**Exercise aim:**
The lines below may contain the word "bacteriohemerythrin". Please count those that do and give the number alone.

────────────────

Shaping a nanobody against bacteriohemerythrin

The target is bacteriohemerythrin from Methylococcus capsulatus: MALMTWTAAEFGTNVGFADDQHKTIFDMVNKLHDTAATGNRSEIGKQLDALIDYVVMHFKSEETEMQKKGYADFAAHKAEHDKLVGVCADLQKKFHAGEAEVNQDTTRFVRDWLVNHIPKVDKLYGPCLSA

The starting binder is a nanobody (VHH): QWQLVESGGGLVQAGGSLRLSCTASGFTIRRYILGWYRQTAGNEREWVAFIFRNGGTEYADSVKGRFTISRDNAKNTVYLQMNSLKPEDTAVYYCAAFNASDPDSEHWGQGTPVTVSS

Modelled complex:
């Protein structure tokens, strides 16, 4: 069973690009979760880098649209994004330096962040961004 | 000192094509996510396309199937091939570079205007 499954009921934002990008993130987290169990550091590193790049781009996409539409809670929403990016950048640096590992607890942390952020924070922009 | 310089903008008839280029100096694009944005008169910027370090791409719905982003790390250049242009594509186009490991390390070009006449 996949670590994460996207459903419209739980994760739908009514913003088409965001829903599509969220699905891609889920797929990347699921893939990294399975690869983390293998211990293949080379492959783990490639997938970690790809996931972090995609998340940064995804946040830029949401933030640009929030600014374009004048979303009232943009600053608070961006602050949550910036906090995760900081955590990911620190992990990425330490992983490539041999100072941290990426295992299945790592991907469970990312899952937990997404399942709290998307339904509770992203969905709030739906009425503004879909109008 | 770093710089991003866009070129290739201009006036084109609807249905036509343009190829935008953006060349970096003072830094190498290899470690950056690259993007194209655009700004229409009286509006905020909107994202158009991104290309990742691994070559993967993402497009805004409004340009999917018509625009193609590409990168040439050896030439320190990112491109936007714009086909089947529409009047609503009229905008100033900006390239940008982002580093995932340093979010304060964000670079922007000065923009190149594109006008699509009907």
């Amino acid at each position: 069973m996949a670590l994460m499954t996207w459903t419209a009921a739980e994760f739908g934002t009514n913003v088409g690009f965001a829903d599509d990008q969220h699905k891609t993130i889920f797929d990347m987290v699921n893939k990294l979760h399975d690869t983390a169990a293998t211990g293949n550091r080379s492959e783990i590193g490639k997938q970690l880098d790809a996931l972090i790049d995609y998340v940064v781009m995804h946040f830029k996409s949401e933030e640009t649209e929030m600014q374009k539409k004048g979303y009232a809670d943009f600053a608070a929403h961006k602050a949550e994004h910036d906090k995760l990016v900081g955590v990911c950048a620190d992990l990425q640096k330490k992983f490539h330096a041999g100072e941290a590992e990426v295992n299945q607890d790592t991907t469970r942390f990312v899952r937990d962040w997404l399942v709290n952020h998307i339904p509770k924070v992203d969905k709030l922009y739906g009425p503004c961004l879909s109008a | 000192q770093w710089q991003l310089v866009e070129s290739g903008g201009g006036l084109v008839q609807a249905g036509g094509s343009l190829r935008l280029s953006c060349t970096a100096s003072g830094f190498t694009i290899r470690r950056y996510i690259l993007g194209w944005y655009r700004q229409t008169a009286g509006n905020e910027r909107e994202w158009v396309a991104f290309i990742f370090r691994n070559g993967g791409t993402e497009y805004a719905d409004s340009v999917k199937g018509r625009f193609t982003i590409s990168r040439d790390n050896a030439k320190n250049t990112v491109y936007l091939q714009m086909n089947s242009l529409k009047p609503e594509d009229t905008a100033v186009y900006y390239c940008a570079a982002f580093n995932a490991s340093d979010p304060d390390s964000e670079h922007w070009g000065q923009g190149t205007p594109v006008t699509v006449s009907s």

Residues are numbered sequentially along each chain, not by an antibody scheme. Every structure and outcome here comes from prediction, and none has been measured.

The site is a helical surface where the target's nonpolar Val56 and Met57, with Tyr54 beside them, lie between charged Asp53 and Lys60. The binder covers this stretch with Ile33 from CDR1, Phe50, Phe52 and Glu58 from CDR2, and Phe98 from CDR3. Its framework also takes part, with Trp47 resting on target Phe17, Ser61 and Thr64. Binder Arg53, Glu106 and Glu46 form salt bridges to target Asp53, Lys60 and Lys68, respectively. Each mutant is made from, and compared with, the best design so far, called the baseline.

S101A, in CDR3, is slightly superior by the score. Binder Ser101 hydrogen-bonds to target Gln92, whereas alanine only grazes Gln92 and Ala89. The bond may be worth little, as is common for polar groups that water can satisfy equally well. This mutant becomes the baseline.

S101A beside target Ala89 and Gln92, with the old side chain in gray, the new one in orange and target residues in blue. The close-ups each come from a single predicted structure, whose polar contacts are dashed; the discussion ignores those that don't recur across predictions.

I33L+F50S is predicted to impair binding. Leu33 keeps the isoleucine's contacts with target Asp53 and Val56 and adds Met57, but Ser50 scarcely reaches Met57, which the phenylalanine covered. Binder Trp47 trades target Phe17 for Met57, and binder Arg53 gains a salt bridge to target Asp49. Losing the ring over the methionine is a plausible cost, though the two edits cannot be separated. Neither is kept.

────────────────

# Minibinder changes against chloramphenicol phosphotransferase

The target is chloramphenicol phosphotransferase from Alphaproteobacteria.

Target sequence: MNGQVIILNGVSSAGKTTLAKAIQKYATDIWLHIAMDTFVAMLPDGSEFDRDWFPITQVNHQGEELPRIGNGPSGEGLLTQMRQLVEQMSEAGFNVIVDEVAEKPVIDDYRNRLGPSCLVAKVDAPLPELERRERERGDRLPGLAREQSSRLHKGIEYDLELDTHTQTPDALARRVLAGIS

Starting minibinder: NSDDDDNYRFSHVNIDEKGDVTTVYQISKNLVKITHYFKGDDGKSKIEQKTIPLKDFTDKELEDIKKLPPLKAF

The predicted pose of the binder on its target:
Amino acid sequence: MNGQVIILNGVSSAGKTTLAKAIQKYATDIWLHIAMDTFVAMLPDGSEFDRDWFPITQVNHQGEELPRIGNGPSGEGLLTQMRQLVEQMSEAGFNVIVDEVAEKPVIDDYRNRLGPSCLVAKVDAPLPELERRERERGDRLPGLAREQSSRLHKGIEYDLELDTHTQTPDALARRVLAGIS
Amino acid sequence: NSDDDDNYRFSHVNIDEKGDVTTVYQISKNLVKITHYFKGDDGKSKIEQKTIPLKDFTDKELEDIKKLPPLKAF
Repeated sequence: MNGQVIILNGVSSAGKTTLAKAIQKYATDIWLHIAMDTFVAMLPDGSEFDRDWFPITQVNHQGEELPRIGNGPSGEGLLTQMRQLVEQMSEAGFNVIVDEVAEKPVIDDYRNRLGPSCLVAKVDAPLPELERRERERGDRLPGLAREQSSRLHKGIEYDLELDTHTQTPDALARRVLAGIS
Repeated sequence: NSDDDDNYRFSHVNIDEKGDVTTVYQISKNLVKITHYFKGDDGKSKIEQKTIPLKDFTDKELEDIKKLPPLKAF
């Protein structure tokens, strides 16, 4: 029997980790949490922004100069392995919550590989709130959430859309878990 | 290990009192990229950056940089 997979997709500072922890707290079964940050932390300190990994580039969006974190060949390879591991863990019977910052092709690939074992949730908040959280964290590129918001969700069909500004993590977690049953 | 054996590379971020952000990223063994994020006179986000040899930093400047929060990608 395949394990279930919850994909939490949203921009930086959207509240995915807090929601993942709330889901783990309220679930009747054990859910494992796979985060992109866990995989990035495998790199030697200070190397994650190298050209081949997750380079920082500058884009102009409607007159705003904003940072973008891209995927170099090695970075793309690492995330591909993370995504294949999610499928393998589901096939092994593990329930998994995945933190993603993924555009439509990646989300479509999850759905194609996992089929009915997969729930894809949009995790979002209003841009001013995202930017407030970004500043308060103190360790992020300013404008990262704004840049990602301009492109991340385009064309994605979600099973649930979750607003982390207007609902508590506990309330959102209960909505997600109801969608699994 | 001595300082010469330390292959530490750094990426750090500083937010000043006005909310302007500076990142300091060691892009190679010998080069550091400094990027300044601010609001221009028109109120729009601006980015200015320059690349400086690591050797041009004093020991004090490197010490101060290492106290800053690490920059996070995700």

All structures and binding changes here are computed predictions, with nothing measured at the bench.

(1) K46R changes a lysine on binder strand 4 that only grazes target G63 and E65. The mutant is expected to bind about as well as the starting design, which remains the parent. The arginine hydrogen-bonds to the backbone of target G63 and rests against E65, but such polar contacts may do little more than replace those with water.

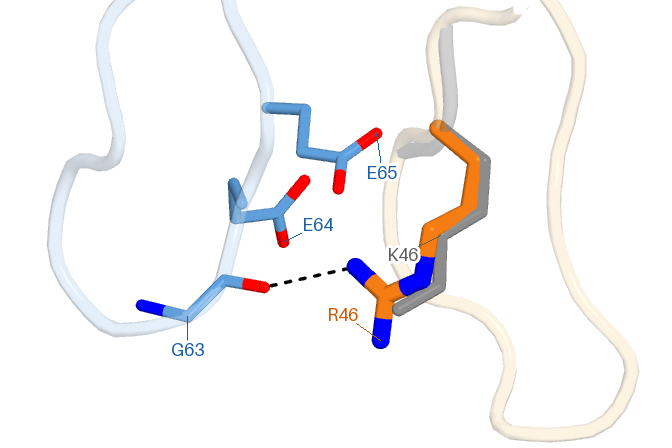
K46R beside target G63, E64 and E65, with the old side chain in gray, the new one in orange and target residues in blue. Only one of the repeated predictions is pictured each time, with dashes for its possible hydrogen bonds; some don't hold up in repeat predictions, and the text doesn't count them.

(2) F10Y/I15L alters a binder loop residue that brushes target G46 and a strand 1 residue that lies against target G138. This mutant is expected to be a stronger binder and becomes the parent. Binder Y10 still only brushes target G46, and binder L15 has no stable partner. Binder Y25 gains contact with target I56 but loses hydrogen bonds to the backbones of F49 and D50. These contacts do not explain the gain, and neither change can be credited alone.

────────────────

**Task solution:**
2